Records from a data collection
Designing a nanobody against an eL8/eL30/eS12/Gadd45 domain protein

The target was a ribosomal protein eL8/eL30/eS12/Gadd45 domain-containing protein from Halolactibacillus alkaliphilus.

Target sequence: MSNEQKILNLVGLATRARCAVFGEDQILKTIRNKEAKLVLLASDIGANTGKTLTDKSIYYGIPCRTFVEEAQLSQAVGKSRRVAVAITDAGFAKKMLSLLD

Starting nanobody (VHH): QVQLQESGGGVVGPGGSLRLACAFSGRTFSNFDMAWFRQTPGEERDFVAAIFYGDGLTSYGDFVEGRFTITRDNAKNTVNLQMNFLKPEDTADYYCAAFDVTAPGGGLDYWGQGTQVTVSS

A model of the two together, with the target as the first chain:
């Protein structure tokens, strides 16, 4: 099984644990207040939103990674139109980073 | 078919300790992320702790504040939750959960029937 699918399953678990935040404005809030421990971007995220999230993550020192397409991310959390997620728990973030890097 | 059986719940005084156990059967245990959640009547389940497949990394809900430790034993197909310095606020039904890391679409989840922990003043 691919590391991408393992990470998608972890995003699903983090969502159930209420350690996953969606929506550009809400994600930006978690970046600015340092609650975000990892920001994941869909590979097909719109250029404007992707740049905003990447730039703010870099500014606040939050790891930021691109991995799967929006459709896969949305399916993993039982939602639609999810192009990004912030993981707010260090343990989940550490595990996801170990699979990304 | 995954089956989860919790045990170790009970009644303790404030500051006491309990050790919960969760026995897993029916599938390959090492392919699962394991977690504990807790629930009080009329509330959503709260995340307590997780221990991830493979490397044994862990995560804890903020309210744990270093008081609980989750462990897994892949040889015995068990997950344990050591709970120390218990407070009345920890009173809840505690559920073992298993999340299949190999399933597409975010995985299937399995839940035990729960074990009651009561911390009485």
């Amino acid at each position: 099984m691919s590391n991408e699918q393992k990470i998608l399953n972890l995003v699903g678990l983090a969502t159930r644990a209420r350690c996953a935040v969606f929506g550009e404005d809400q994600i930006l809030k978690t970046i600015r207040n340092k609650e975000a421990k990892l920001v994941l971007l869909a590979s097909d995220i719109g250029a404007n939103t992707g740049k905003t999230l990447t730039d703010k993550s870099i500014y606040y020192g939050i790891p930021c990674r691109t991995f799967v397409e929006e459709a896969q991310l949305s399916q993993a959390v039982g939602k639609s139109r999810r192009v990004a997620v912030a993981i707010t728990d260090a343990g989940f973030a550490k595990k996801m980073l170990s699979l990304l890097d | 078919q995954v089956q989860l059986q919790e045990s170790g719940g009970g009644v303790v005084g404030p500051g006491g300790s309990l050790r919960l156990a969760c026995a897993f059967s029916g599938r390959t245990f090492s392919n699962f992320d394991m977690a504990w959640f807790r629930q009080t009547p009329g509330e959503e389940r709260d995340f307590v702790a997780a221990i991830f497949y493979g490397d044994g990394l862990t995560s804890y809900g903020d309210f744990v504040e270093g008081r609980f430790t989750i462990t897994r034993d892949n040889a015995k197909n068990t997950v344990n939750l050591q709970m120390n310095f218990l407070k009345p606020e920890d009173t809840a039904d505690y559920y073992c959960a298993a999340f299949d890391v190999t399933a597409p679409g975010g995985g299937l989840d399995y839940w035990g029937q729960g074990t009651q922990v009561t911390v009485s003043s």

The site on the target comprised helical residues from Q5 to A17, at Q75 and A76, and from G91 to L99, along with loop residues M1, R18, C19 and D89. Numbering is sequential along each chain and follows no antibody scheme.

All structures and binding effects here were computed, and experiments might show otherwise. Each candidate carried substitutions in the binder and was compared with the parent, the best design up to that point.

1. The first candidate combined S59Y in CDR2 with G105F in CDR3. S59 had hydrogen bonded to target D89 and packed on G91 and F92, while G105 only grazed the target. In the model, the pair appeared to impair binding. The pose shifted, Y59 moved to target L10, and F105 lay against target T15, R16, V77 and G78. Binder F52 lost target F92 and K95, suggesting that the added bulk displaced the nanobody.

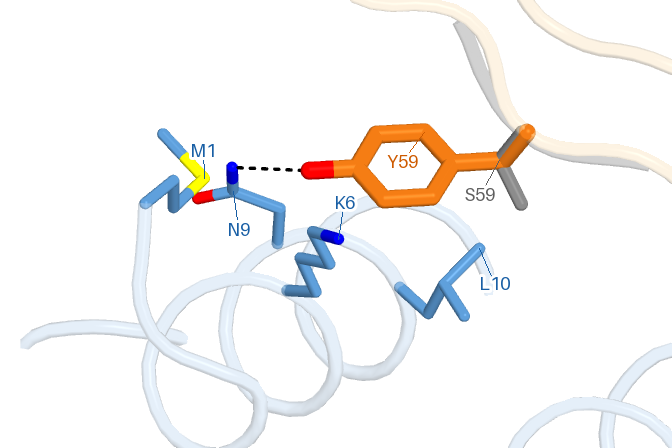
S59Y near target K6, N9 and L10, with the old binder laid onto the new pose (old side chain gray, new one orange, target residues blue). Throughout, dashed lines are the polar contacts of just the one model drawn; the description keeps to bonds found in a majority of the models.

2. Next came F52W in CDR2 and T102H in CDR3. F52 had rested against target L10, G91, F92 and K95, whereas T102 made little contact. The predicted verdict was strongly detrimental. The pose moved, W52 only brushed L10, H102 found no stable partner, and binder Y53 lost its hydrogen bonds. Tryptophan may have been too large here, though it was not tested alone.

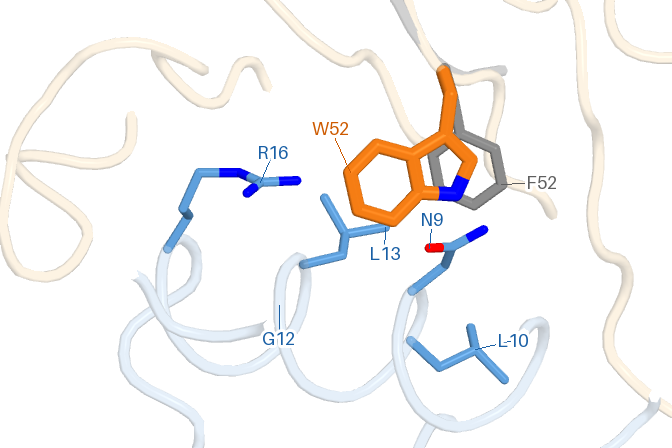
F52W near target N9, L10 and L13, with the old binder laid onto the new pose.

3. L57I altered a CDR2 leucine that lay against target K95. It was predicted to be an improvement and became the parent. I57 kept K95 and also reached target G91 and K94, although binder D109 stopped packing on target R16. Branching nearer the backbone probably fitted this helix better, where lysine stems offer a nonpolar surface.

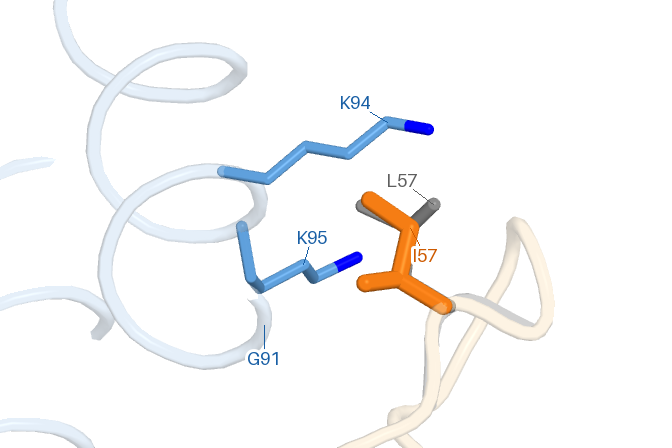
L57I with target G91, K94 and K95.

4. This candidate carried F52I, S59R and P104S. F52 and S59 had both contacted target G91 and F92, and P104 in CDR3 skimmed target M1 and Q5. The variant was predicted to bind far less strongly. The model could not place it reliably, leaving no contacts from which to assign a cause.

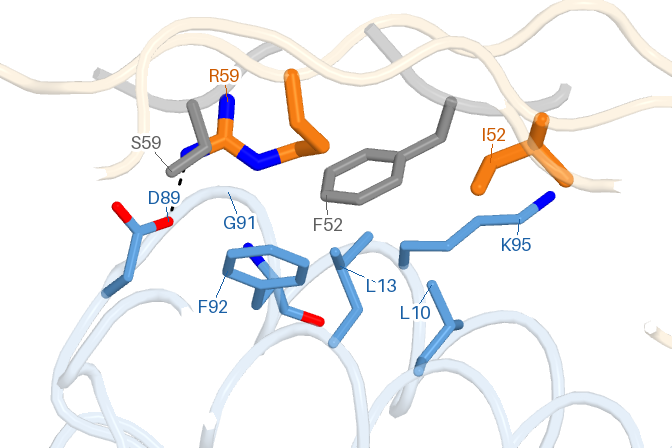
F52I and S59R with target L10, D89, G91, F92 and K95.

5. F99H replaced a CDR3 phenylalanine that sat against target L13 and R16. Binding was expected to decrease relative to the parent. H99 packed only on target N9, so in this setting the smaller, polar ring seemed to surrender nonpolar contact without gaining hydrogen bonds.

What needs to be done: Check how many lines in the entries contain "laid", and reply with that number alone.

Reply to the exercise: 2